ユニットエイドのフィリップ・デュネトン事務局長は、「酸素療法を拡大する必要性は十分にあります」と述べています。「新型コロナ以外の疾患、例えば5歳未満の子どもの主な死因である肺炎などが原因で、毎年100万人以上が低酸素血症、つまり血液中の酸素が少ないために亡くなっています。これは容認できないことであり、これ以上続けていいはずがありません。」

医療用酸素へのアクセスは、重症マラリア、進行したHIV疾患、結核の治療にもつながります。酸素とパルスオキシメーター(患者の血液の酸素飽和度を測定する携帯機器)を完全に利用できるようになれば、入院中の子どもの死亡率を40%も減少させることができます。

グローバルファンドのピーター・サンズ事務局長は、「医療用酸素と呼吸器ケアへのアクセスは、強靭で持続可能な保健システムの重要な要素であり、パンデミック対策に不可欠な要素です。」と述べています。「GO2ALのパートナーとの新たな連携により、低・中所得国の全ての人々が質の高い医療用酸素サービスに支払い可能な金額でアクセスできるようになります。酸素供給システムに対する持続的な投資は、今、命を救うのみならず、将来の脅威に対するサージキャパシティをも構築するものです。」

GO2ALは、2022年9月に発足した医療用酸素セキュリティに関するランセットグローバルヘルス委員会(Lancet Global Health Commission)と密接に協力しています。これは、酸素研究の大きなギャップに対処し、医療用酸素の提供を加速させるために幅広いステークホルダーと連携し、世界的に死亡率と罹患率を削減することを目的としています。

Lean On Me Foundation事務局長兼GO2ALコミュニティ代表のメーン・ムレンガ氏は「被害に遭ったコミュニティは、GO2ALのイニシアティブを歓迎します。このプラットフォームを通じて、医療用酸素へのアクセスがそれにふさわしい緊急性をもって扱われることを確信しています」と述べています。「また、地理的あるいは経済的な状況に関わらず、誰もが生きるために必要な医薬品を入手できるようにするために、最新のイノベーションを受け入れるような世界的な連帯と政治的なコミットメントが必要です。私たちには、低酸素血症によって毎年失われる何百万もの命を救うチャンスがあるのです。」

GO2ALは、ユニットエイドとグローバルファンドが共同議長、汎米保健機構(PAHO)とアフリカ疾病対策センター(アフリカCDC)が副議長、世界保健機関(WHO)、国連児童基金(UNICEF)、ユニットエイドが事務局となり、2023年4月に発足しました。

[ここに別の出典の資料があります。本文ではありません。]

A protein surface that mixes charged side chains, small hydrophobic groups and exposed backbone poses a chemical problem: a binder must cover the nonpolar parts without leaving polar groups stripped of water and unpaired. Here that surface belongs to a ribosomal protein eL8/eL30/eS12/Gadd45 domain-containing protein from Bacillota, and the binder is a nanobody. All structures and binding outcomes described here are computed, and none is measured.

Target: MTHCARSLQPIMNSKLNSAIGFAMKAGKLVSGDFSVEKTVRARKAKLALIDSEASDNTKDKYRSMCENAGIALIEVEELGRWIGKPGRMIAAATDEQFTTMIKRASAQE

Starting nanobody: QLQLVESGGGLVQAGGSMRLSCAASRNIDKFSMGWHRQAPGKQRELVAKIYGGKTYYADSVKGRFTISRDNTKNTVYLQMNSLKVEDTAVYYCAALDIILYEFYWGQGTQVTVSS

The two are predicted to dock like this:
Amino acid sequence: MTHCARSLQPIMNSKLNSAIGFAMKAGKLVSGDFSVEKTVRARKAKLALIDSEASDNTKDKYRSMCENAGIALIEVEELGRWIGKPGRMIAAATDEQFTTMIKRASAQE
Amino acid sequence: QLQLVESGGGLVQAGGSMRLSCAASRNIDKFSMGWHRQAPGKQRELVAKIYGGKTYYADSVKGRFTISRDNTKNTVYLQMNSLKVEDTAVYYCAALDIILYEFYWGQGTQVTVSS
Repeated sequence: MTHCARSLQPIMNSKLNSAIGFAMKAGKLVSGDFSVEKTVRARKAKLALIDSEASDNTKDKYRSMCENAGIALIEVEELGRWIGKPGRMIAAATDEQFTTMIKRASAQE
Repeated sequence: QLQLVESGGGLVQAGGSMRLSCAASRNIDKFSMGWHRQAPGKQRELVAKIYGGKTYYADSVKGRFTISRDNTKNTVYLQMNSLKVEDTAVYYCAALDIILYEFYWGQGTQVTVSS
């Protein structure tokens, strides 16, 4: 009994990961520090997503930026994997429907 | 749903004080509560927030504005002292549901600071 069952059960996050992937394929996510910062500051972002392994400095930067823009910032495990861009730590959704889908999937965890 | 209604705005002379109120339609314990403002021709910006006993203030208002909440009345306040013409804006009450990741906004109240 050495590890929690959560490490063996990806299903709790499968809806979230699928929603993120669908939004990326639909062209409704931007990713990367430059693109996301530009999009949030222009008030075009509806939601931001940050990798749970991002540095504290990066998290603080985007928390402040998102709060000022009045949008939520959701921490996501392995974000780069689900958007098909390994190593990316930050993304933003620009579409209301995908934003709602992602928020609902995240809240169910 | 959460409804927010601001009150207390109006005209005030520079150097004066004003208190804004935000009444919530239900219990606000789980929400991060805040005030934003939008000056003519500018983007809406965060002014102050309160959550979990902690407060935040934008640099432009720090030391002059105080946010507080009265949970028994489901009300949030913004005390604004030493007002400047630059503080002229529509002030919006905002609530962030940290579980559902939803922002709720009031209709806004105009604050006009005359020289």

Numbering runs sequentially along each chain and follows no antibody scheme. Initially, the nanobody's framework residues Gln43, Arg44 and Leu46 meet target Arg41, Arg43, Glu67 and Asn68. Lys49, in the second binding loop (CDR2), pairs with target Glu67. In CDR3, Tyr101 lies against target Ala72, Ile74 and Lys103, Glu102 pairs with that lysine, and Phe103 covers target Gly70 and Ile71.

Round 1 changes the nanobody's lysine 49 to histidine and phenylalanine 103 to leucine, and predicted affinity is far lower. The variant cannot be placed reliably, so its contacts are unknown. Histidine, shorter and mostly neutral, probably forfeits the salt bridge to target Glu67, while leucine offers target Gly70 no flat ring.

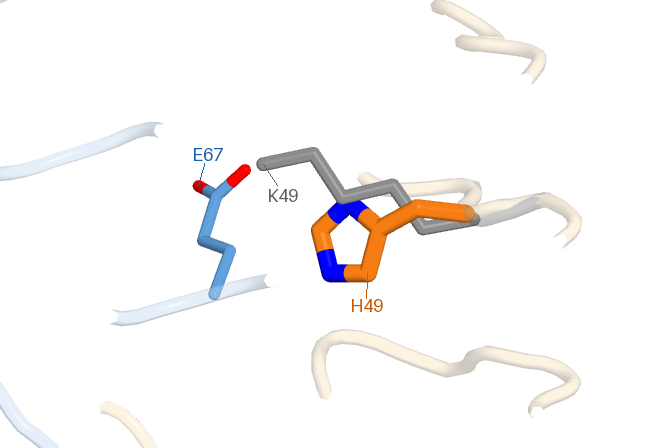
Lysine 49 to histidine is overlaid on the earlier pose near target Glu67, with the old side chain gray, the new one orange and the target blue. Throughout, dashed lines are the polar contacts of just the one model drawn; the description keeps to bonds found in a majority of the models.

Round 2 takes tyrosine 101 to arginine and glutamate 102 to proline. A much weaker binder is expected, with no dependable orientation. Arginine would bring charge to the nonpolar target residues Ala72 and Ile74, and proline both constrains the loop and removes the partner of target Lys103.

下記のACT-A酸素緊急タスクフォースのメンバーは、GO2ALへの参加を決定しています。 医薬品アクセス財団、アフリカCDC、ビル&メリンダ・ゲイツ財団、クリントン・ヘルス・アクセス・イニシアティブ、エブリ・ブレス・カウンツ連合、グローバルファンド、汎米保健機構、PATH、セーブ・ザ・チルドレン、UNICEF、ユニットエイド、国連プロジェクト・サービス(UNOPS)、米国国際開発庁(USAID)、WHO、世界銀行。また、GO2ALは、より強力で多様性のある包括的なものとするために、低・中所得国、市民社会、コミュニティからの代表を含む新しいメンバーを募集しています。

 

原文:The Global Fund’s blog post on the launch of the Global Oxygen Alliance(2023年5月24日) (GO2AL)をもとにグローバルファンド日本委員会にて作成。


*ACTアクセラレータの詳細については、ACT-A WATCHをご参照ください。